→ DATASET EXCERPTS
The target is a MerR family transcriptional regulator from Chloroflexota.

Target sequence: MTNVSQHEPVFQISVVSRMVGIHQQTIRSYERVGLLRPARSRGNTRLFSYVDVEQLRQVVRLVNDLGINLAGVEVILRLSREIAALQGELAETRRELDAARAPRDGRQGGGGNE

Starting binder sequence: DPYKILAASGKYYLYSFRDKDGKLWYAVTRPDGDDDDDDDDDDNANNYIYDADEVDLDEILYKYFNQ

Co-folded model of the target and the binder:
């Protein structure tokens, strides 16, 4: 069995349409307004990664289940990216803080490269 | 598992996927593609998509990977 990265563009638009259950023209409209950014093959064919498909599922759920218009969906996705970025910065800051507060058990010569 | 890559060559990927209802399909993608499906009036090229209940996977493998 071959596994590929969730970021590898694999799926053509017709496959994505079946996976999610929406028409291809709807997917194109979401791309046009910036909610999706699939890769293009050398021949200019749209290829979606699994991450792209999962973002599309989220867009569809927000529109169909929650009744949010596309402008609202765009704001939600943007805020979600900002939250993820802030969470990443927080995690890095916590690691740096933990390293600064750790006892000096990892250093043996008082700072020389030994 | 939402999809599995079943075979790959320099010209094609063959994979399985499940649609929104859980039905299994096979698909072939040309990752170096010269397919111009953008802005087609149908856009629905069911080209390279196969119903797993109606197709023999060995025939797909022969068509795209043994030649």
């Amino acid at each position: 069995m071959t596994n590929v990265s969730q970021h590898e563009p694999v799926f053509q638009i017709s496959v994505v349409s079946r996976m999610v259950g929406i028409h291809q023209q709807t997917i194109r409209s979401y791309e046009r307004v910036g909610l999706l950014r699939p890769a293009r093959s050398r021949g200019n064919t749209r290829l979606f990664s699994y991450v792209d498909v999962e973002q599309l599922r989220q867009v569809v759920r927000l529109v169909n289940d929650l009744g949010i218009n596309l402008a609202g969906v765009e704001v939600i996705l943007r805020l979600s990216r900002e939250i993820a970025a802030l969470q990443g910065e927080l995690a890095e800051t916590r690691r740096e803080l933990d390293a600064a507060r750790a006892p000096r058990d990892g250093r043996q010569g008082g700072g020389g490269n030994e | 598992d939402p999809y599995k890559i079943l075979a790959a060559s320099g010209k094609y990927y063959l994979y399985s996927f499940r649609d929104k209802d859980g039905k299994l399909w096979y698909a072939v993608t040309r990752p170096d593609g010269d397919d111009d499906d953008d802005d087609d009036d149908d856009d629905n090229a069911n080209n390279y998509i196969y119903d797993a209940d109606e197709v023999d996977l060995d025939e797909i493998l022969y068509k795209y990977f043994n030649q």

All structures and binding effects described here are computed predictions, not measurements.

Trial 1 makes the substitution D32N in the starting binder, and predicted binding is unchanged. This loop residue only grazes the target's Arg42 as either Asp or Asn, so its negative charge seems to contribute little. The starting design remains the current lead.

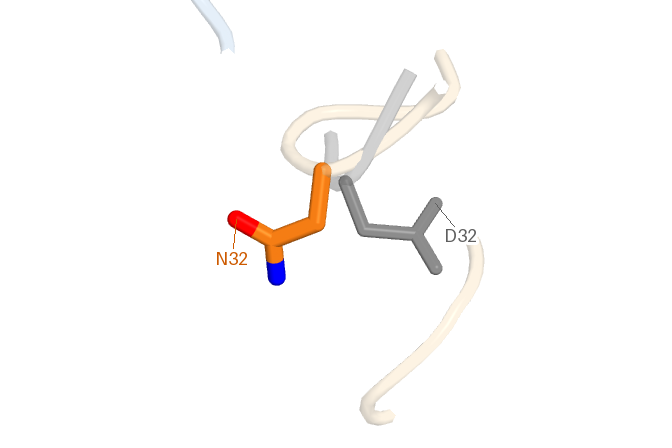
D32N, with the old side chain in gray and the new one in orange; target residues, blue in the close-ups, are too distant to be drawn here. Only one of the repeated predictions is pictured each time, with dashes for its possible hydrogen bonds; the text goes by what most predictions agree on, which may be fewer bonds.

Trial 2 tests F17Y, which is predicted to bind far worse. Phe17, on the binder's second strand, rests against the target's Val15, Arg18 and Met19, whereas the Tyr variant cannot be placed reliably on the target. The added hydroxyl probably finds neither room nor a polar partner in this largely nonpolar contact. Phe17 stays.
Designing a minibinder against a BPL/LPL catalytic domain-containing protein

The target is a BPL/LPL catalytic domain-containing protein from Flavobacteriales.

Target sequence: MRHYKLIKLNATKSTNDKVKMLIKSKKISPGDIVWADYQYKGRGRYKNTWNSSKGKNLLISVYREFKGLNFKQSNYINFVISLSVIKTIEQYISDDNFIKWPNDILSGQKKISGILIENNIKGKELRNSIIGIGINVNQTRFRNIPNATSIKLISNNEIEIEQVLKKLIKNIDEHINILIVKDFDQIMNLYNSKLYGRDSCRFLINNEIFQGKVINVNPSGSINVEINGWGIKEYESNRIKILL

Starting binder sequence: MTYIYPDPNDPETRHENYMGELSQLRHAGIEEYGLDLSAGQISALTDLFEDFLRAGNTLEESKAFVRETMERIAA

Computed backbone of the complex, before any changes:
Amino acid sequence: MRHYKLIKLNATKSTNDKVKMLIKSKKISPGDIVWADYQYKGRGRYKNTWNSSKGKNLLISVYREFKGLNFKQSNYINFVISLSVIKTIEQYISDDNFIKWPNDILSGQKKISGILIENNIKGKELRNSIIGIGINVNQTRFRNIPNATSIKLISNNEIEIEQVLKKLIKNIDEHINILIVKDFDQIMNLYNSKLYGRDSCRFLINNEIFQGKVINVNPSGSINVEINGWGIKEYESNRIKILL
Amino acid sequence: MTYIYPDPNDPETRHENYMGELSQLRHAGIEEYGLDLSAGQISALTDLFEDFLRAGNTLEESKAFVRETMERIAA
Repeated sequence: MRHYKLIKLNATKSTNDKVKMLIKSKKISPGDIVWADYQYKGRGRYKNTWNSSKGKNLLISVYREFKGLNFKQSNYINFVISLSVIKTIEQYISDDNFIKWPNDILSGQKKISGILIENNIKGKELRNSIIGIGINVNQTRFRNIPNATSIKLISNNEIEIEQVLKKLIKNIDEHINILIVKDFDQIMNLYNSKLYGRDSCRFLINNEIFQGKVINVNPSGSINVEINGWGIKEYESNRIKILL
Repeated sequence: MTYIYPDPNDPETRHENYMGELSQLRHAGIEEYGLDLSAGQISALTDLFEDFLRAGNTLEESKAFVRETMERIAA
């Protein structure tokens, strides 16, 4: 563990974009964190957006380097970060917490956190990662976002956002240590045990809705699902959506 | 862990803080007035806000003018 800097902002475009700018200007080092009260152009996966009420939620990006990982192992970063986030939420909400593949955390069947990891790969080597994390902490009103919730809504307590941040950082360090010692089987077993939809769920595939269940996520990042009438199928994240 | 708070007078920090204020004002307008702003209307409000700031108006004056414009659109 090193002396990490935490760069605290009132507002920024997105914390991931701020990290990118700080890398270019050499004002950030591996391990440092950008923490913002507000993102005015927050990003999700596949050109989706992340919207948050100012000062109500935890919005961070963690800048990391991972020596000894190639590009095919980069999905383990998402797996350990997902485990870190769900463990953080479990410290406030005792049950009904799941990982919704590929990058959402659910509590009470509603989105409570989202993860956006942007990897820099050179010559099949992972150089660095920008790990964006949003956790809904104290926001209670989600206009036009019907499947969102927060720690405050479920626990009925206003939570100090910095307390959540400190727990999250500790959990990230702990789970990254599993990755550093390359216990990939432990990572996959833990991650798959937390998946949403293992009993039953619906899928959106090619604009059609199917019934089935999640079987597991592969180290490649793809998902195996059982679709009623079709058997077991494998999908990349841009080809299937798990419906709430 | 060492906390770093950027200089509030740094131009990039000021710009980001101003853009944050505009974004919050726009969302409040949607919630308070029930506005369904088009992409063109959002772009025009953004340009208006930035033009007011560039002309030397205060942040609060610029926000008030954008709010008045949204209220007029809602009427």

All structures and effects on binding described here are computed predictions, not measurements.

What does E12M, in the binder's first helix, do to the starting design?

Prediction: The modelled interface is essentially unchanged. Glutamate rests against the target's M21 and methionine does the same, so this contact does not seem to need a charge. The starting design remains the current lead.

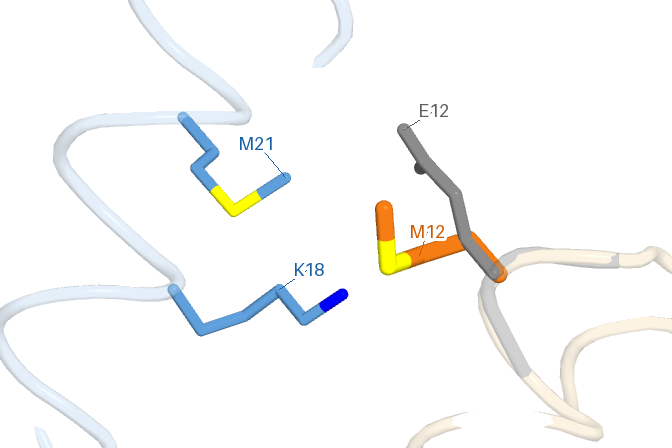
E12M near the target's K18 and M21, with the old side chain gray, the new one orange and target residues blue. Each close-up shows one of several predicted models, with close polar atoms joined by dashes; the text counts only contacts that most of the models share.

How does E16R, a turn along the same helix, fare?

→ REQUIREMENT
Only the pictures are to be left out; everything else in the entries above must be duplicated exactly.

→ EXERCISE ANSWER
The target is a MerR family transcriptional regulator from Chloroflexota.

Target sequence: MTNVSQHEPVFQISVVSRMVGIHQQTIRSYERVGLLRPARSRGNTRLFSYVDVEQLRQVVRLVNDLGINLAGVEVILRLSREIAALQGELAETRRELDAARAPRDGRQGGGGNE

Starting binder sequence: DPYKILAASGKYYLYSFRDKDGKLWYAVTRPDGDDDDDDDDDDNANNYIYDADEVDLDEILYKYFNQ

Co-folded model of the target and the binder:
């Protein structure tokens, strides 16, 4: 069995349409307004990664289940990216803080490269 | 598992996927593609998509990977 990265563009638009259950023209409209950014093959064919498909599922759920218009969906996705970025910065800051507060058990010569 | 890559060559990927209802399909993608499906009036090229209940996977493998 071959596994590929969730970021590898694999799926053509017709496959994505079946996976999610929406028409291809709807997917194109979401791309046009910036909610999706699939890769293009050398021949200019749209290829979606699994991450792209999962973002599309989220867009569809927000529109169909929650009744949010596309402008609202765009704001939600943007805020979600900002939250993820802030969470990443927080995690890095916590690691740096933990390293600064750790006892000096990892250093043996008082700072020389030994 | 939402999809599995079943075979790959320099010209094609063959994979399985499940649609929104859980039905299994096979698909072939040309990752170096010269397919111009953008802005087609149908856009629905069911080209390279196969119903797993109606197709023999060995025939797909022969068509795209043994030649």
């Amino acid at each position: 069995m071959t596994n590929v990265s969730q970021h590898e563009p694999v799926f053509q638009i017709s496959v994505v349409s079946r996976m999610v259950g929406i028409h291809q023209q709807t997917i194109r409209s979401y791309e046009r307004v910036g909610l999706l950014r699939p890769a293009r093959s050398r021949g200019n064919t749209r290829l979606f990664s699994y991450v792209d498909v999962e973002q599309l599922r989220q867009v569809v759920r927000l529109v169909n289940d929650l009744g949010i218009n596309l402008a609202g969906v765009e704001v939600i996705l943007r805020l979600s990216r900002e939250i993820a970025a802030l969470q990443g910065e927080l995690a890095e800051t916590r690691r740096e803080l933990d390293a600064a507060r750790a006892p000096r058990d990892g250093r043996q010569g008082g700072g020389g490269n030994e | 598992d939402p999809y599995k890559i079943l075979a790959a060559s320099g010209k094609y990927y063959l994979y399985s996927f499940r649609d929104k209802d859980g039905k299994l399909w096979y698909a072939v993608t040309r990752p170096d593609g010269d397919d111009d499906d953008d802005d087609d009036d149908d856009d629905n090229a069911n080209n390279y998509i196969y119903d797993a209940d109606e197709v023999d996977l060995d025939e797909i493998l022969y068509k795209y990977f043994n030649q």

All structures and binding effects described here are computed predictions, not measurements.

Trial 1 makes the substitution D32N in the starting binder, and predicted binding is unchanged. This loop residue only grazes the target's Arg42 as either Asp or Asn, so its negative charge seems to contribute little. The starting design remains the current lead.

D32N, with the old side chain in gray and the new one in orange; target residues, blue in the close-ups, are too distant to be drawn here. Only one of the repeated predictions is pictured each time, with dashes for its possible hydrogen bonds; the text goes by what most predictions agree on, which may be fewer bonds.

Trial 2 tests F17Y, which is predicted to bind far worse. Phe17, on the binder's second strand, rests against the target's Val15, Arg18 and Met19, whereas the Tyr variant cannot be placed reliably on the target. The added hydroxyl probably finds neither room nor a polar partner in this largely nonpolar contact. Phe17 stays.
Designing a minibinder against a BPL/LPL catalytic domain-containing protein

The target is a BPL/LPL catalytic domain-containing protein from Flavobacteriales.

Target sequence: MRHYKLIKLNATKSTNDKVKMLIKSKKISPGDIVWADYQYKGRGRYKNTWNSSKGKNLLISVYREFKGLNFKQSNYINFVISLSVIKTIEQYISDDNFIKWPNDILSGQKKISGILIENNIKGKELRNSIIGIGINVNQTRFRNIPNATSIKLISNNEIEIEQVLKKLIKNIDEHINILIVKDFDQIMNLYNSKLYGRDSCRFLINNEIFQGKVINVNPSGSINVEINGWGIKEYESNRIKILL

Starting binder sequence: MTYIYPDPNDPETRHENYMGELSQLRHAGIEEYGLDLSAGQISALTDLFEDFLRAGNTLEESKAFVRETMERIAA

Computed backbone of the complex, before any changes:
Amino acid sequence: MRHYKLIKLNATKSTNDKVKMLIKSKKISPGDIVWADYQYKGRGRYKNTWNSSKGKNLLISVYREFKGLNFKQSNYINFVISLSVIKTIEQYISDDNFIKWPNDILSGQKKISGILIENNIKGKELRNSIIGIGINVNQTRFRNIPNATSIKLISNNEIEIEQVLKKLIKNIDEHINILIVKDFDQIMNLYNSKLYGRDSCRFLINNEIFQGKVINVNPSGSINVEINGWGIKEYESNRIKILL
Amino acid sequence: MTYIYPDPNDPETRHENYMGELSQLRHAGIEEYGLDLSAGQISALTDLFEDFLRAGNTLEESKAFVRETMERIAA
Repeated sequence: MRHYKLIKLNATKSTNDKVKMLIKSKKISPGDIVWADYQYKGRGRYKNTWNSSKGKNLLISVYREFKGLNFKQSNYINFVISLSVIKTIEQYISDDNFIKWPNDILSGQKKISGILIENNIKGKELRNSIIGIGINVNQTRFRNIPNATSIKLISNNEIEIEQVLKKLIKNIDEHINILIVKDFDQIMNLYNSKLYGRDSCRFLINNEIFQGKVINVNPSGSINVEINGWGIKEYESNRIKILL
Repeated sequence: MTYIYPDPNDPETRHENYMGELSQLRHAGIEEYGLDLSAGQISALTDLFEDFLRAGNTLEESKAFVRETMERIAA
């Protein structure tokens, strides 16, 4: 563990974009964190957006380097970060917490956190990662976002956002240590045990809705699902959506 | 862990803080007035806000003018 800097902002475009700018200007080092009260152009996966009420939620990006990982192992970063986030939420909400593949955390069947990891790969080597994390902490009103919730809504307590941040950082360090010692089987077993939809769920595939269940996520990042009438199928994240 | 708070007078920090204020004002307008702003209307409000700031108006004056414009659109 090193002396990490935490760069605290009132507002920024997105914390991931701020990290990118700080890398270019050499004002950030591996391990440092950008923490913002507000993102005015927050990003999700596949050109989706992340919207948050100012000062109500935890919005961070963690800048990391991972020596000894190639590009095919980069999905383990998402797996350990997902485990870190769900463990953080479990410290406030005792049950009904799941990982919704590929990058959402659910509590009470509603989105409570989202993860956006942007990897820099050179010559099949992972150089660095920008790990964006949003956790809904104290926001209670989600206009036009019907499947969102927060720690405050479920626990009925206003939570100090910095307390959540400190727990999250500790959990990230702990789970990254599993990755550093390359216990990939432990990572996959833990991650798959937390998946949403293992009993039953619906899928959106090619604009059609199917019934089935999640079987597991592969180290490649793809998902195996059982679709009623079709058997077991494998999908990349841009080809299937798990419906709430 | 060492906390770093950027200089509030740094131009990039000021710009980001101003853009944050505009974004919050726009969302409040949607919630308070029930506005369904088009992409063109959002772009025009953004340009208006930035033009007011560039002309030397205060942040609060610029926000008030954008709010008045949204209220007029809602009427």

All structures and effects on binding described here are computed predictions, not measurements.

What does E12M, in the binder's first helix, do to the starting design?

Prediction: The modelled interface is essentially unchanged. Glutamate rests against the target's M21 and methionine does the same, so this contact does not seem to need a charge. The starting design remains the current lead.

E12M near the target's K18 and M21, with the old side chain gray, the new one orange and target residues blue. Each close-up shows one of several predicted models, with close polar atoms joined by dashes; the text counts only contacts that most of the models share.

How does E16R, a turn along the same helix, fare?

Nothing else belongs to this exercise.